Records from a collection:
<<<<

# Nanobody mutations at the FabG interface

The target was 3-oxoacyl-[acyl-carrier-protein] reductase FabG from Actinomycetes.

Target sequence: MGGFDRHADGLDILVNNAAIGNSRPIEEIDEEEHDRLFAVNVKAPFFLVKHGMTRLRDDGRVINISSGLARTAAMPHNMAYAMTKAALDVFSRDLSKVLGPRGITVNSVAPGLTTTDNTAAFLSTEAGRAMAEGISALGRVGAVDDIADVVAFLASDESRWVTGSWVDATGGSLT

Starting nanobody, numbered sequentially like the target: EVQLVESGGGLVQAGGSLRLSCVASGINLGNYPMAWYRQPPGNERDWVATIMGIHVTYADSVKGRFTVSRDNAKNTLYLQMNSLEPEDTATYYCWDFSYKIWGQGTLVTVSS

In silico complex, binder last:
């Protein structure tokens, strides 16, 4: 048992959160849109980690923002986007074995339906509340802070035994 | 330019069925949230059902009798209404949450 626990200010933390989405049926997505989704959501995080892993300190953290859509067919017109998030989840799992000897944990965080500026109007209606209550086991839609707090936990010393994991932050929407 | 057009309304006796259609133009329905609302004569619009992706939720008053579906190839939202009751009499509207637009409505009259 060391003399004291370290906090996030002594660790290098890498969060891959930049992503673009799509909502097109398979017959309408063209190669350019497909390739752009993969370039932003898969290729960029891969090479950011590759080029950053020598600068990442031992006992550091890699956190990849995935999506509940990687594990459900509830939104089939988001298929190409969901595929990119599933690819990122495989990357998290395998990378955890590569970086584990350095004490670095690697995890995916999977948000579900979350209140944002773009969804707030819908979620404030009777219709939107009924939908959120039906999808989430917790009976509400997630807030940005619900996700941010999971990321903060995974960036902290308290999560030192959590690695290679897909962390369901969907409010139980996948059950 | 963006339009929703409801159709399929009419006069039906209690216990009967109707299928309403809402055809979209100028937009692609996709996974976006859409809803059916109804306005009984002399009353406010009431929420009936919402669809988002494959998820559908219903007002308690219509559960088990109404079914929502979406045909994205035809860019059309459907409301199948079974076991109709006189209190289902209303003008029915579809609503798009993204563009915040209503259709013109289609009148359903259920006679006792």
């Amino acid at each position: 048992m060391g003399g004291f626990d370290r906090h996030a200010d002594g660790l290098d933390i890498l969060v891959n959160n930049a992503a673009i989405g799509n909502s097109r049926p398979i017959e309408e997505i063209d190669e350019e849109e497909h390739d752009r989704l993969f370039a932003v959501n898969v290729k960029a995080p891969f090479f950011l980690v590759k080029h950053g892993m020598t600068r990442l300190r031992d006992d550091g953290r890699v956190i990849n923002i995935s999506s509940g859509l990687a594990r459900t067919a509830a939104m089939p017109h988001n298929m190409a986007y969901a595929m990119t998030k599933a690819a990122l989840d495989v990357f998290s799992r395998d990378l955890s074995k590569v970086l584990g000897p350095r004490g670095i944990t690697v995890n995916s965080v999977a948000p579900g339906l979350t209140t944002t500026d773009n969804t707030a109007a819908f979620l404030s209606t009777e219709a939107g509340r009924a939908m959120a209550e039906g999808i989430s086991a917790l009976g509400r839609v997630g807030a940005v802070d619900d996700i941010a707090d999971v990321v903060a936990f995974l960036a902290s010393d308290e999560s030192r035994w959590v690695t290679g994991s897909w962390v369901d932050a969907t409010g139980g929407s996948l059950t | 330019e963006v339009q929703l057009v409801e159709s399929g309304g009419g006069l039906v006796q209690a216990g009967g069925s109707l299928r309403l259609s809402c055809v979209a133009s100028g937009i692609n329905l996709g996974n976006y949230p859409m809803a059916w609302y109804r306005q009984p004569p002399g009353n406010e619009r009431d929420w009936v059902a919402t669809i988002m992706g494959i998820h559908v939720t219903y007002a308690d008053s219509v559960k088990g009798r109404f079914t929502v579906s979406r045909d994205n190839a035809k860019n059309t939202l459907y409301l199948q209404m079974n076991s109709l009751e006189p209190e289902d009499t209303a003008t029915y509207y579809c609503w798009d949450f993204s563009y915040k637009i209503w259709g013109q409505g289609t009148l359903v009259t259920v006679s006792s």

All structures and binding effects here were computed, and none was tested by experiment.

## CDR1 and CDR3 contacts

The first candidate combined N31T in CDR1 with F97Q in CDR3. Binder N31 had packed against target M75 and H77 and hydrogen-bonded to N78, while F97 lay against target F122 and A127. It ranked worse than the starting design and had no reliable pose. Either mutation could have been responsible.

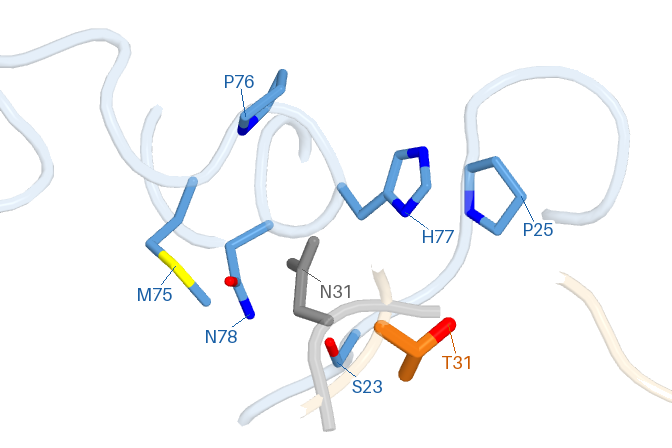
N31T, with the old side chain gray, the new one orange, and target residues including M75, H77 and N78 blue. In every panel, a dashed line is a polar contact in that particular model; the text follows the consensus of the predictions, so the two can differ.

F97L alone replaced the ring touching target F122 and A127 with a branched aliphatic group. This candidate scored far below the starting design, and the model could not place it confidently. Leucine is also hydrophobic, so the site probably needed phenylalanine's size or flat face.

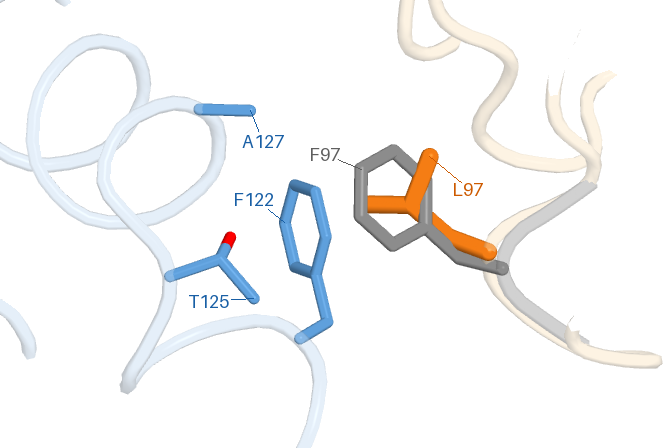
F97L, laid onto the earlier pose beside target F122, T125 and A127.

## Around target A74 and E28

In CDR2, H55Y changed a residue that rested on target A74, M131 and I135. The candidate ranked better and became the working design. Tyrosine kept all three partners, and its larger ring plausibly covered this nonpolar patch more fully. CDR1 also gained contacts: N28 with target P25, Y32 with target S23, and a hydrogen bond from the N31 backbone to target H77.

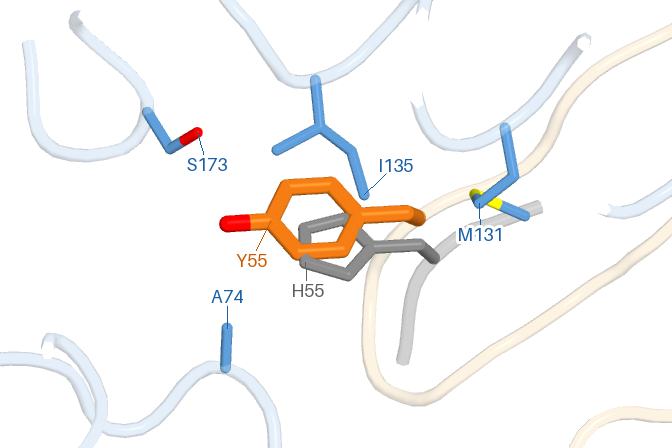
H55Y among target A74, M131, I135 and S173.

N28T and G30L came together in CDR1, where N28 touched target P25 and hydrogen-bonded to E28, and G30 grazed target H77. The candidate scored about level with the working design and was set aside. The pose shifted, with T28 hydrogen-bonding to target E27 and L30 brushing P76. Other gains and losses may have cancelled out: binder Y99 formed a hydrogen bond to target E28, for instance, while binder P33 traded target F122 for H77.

>>>>

How to complete this task:
If an entry holds a picture, leave the picture out and repeat the rest exactly.

Result below:
# Nanobody mutations at the FabG interface

The target was 3-oxoacyl-[acyl-carrier-protein] reductase FabG from Actinomycetes.

Target sequence: MGGFDRHADGLDILVNNAAIGNSRPIEEIDEEEHDRLFAVNVKAPFFLVKHGMTRLRDDGRVINISSGLARTAAMPHNMAYAMTKAALDVFSRDLSKVLGPRGITVNSVAPGLTTTDNTAAFLSTEAGRAMAEGISALGRVGAVDDIADVVAFLASDESRWVTGSWVDATGGSLT

Starting nanobody, numbered sequentially like the target: EVQLVESGGGLVQAGGSLRLSCVASGINLGNYPMAWYRQPPGNERDWVATIMGIHVTYADSVKGRFTVSRDNAKNTLYLQMNSLEPEDTATYYCWDFSYKIWGQGTLVTVSS

In silico complex, binder last:
């Protein structure tokens, strides 16, 4: 048992959160849109980690923002986007074995339906509340802070035994 | 330019069925949230059902009798209404949450 626990200010933390989405049926997505989704959501995080892993300190953290859509067919017109998030989840799992000897944990965080500026109007209606209550086991839609707090936990010393994991932050929407 | 057009309304006796259609133009329905609302004569619009992706939720008053579906190839939202009751009499509207637009409505009259 060391003399004291370290906090996030002594660790290098890498969060891959930049992503673009799509909502097109398979017959309408063209190669350019497909390739752009993969370039932003898969290729960029891969090479950011590759080029950053020598600068990442031992006992550091890699956190990849995935999506509940990687594990459900509830939104089939988001298929190409969901595929990119599933690819990122495989990357998290395998990378955890590569970086584990350095004490670095690697995890995916999977948000579900979350209140944002773009969804707030819908979620404030009777219709939107009924939908959120039906999808989430917790009976509400997630807030940005619900996700941010999971990321903060995974960036902290308290999560030192959590690695290679897909962390369901969907409010139980996948059950 | 963006339009929703409801159709399929009419006069039906209690216990009967109707299928309403809402055809979209100028937009692609996709996974976006859409809803059916109804306005009984002399009353406010009431929420009936919402669809988002494959998820559908219903007002308690219509559960088990109404079914929502979406045909994205035809860019059309459907409301199948079974076991109709006189209190289902209303003008029915579809609503798009993204563009915040209503259709013109289609009148359903259920006679006792």
């Amino acid at each position: 048992m060391g003399g004291f626990d370290r906090h996030a200010d002594g660790l290098d933390i890498l969060v891959n959160n930049a992503a673009i989405g799509n909502s097109r049926p398979i017959e309408e997505i063209d190669e350019e849109e497909h390739d752009r989704l993969f370039a932003v959501n898969v290729k960029a995080p891969f090479f950011l980690v590759k080029h950053g892993m020598t600068r990442l300190r031992d006992d550091g953290r890699v956190i990849n923002i995935s999506s509940g859509l990687a594990r459900t067919a509830a939104m089939p017109h988001n298929m190409a986007y969901a595929m990119t998030k599933a690819a990122l989840d495989v990357f998290s799992r395998d990378l955890s074995k590569v970086l584990g000897p350095r004490g670095i944990t690697v995890n995916s965080v999977a948000p579900g339906l979350t209140t944002t500026d773009n969804t707030a109007a819908f979620l404030s209606t009777e219709a939107g509340r009924a939908m959120a209550e039906g999808i989430s086991a917790l009976g509400r839609v997630g807030a940005v802070d619900d996700i941010a707090d999971v990321v903060a936990f995974l960036a902290s010393d308290e999560s030192r035994w959590v690695t290679g994991s897909w962390v369901d932050a969907t409010g139980g929407s996948l059950t | 330019e963006v339009q929703l057009v409801e159709s399929g309304g009419g006069l039906v006796q209690a216990g009967g069925s109707l299928r309403l259609s809402c055809v979209a133009s100028g937009i692609n329905l996709g996974n976006y949230p859409m809803a059916w609302y109804r306005q009984p004569p002399g009353n406010e619009r009431d929420w009936v059902a919402t669809i988002m992706g494959i998820h559908v939720t219903y007002a308690d008053s219509v559960k088990g009798r109404f079914t929502v579906s979406r045909d994205n190839a035809k860019n059309t939202l459907y409301l199948q209404m079974n076991s109709l009751e006189p209190e289902d009499t209303a003008t029915y509207y579809c609503w798009d949450f993204s563009y915040k637009i209503w259709g013109q409505g289609t009148l359903v009259t259920v006679s006792s």

All structures and binding effects here were computed, and none was tested by experiment.

## CDR1 and CDR3 contacts

The first candidate combined N31T in CDR1 with F97Q in CDR3. Binder N31 had packed against target M75 and H77 and hydrogen-bonded to N78, while F97 lay against target F122 and A127. It ranked worse than the starting design and had no reliable pose. Either mutation could have been responsible.

N31T, with the old side chain gray, the new one orange, and target residues including M75, H77 and N78 blue. In every panel, a dashed line is a polar contact in that particular model; the text follows the consensus of the predictions, so the two can differ.

F97L alone replaced the ring touching target F122 and A127 with a branched aliphatic group. This candidate scored far below the starting design, and the model could not place it confidently. Leucine is also hydrophobic, so the site probably needed phenylalanine's size or flat face.

F97L, laid onto the earlier pose beside target F122, T125 and A127.

## Around target A74 and E28

In CDR2, H55Y changed a residue that rested on target A74, M131 and I135. The candidate ranked better and became the working design. Tyrosine kept all three partners, and its larger ring plausibly covered this nonpolar patch more fully. CDR1 also gained contacts: N28 with target P25, Y32 with target S23, and a hydrogen bond from the N31 backbone to target H77.

H55Y among target A74, M131, I135 and S173.

N28T and G30L came together in CDR1, where N28 touched target P25 and hydrogen-bonded to E28, and G30 grazed target H77. The candidate scored about level with the working design and was set aside. The pose shifted, with T28 hydrogen-bonding to target E27 and L30 brushing P76. Other gains and losses may have cancelled out: binder Y99 formed a hydrogen bond to target E28, for instance, while binder P33 traded target F122 for H77.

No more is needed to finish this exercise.